83rd Annual

Wednesday, 12 February 2003
Improving merchant ship air temperatures using an analytical model of heating errors
David I. Berry, Southampton Oceanography Centre, Southampton, Hampshire, United Kingdom; and E. C. Kent and P. K. Taylor
Poster PDF (632.0 kB)
Observations of marine air temperature made by Voluntary Observing Ships (VOS) are known to contain significant biases which depend both on environmental factors, such as solar radiation, and on the exposure of the instruments. These errors can be greater than 2°C when the solar radiation is strong and the instruments poorly sited. The potential existence of such large errors has prompted the development of air temperature climatologies based only on night-time data. Previous attempts to correct for this heating error have assumed a steady state: relating the heating errors to the incident short wave radiation and the relative wind speed existing at the time of measurement. However this type of correction scheme is shown to over correct the air temperature in the morning, under correct in the afternoon, and to fail to remove biases which persist after sunset.
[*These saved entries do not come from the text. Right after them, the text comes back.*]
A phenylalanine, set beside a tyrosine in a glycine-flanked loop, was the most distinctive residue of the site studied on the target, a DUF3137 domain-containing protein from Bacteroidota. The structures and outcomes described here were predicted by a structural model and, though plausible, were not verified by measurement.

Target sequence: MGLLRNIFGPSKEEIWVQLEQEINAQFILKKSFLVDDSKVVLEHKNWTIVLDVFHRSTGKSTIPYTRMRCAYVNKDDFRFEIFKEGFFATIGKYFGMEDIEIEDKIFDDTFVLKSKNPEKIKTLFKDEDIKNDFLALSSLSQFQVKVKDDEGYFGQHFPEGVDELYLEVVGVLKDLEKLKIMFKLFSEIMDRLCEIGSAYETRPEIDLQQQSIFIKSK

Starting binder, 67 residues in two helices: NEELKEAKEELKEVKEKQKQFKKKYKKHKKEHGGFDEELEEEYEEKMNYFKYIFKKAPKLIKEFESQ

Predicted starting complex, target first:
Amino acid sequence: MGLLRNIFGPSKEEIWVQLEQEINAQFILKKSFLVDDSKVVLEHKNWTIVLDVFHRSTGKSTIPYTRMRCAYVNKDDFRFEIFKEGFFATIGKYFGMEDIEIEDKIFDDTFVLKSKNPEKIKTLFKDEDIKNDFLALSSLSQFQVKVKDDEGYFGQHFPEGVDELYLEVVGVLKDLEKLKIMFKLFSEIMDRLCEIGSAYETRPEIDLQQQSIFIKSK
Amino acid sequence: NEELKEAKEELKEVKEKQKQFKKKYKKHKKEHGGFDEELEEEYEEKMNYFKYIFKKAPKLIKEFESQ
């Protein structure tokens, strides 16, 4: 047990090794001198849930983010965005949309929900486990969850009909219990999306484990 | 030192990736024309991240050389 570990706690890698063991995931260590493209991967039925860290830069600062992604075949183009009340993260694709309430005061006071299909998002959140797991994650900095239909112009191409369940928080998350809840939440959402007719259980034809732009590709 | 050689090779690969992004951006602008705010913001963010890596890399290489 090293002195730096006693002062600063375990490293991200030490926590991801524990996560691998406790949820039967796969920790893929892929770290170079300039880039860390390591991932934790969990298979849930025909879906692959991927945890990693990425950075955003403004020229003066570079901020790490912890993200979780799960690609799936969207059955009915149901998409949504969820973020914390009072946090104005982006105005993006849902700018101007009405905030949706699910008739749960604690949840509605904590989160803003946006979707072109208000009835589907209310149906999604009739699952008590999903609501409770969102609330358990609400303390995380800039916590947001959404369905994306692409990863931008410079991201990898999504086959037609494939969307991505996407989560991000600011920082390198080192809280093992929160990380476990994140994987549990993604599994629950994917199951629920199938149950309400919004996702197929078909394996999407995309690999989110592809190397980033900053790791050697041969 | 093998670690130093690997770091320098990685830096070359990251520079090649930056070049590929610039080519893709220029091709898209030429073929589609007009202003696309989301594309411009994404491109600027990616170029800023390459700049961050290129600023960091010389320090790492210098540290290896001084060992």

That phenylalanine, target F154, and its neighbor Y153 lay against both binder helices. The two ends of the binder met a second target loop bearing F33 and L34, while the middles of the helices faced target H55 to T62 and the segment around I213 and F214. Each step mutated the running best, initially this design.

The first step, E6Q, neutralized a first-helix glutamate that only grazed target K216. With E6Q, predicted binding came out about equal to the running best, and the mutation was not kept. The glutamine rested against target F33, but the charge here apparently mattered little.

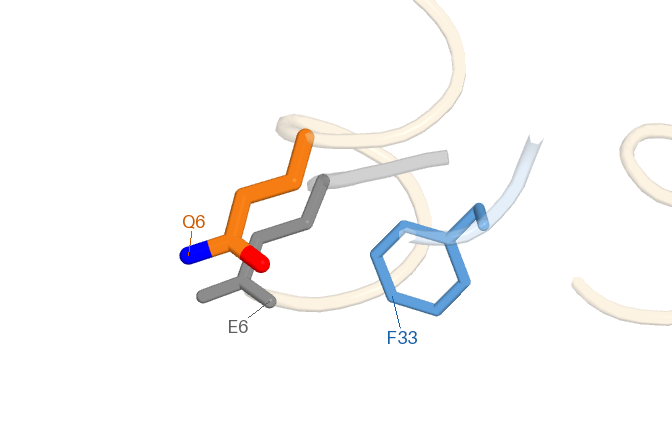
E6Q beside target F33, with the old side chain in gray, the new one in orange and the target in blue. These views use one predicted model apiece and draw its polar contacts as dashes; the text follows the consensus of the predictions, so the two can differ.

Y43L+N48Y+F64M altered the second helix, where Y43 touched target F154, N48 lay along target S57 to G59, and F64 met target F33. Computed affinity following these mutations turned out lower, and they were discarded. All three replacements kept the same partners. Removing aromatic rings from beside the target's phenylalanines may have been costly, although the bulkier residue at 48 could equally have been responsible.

An analytical model of the heat budget of the ship and sensor environment has therefore been developed. With certain assumptions the resulting equations can be solved for time-varying incoming solar radiation to give estimates of the difference between the ship environmental temperature and the ambient air temperature, and hence the error in ship measured air temperature. The analytical model contains constants relating to the thermal and physical properties of the ship and also the relative wind speed. These constants need to be empirically estimated using the ship air temperature data. Preliminary investigations used the VOS Special Observing Project for the North Atlantic (VSOP-NA) dataset of paired ship and Numerical Weather prediction (NWP) model air temperatures and showed that differences between ship and NWP model air temperature were well approximated by the heating model. The analysis shows that ships recruited by different countries can have very different heating characteristics, largely due to different exposure of the air temperature sensors. This implies that the empirical constants need to be derived separately for different countries where possible; this significantly reduces the residual heating error after correction.

The analytical model is then fitted using data from the Comprehensive Ocean Atmosphere Data Set (COADS) to extend the correction technique to the global ocean. The resulting corrections are verified by examining the correlation of air temperature and sea temperature anomalies and evaluating the decrease in the air temperature random errors.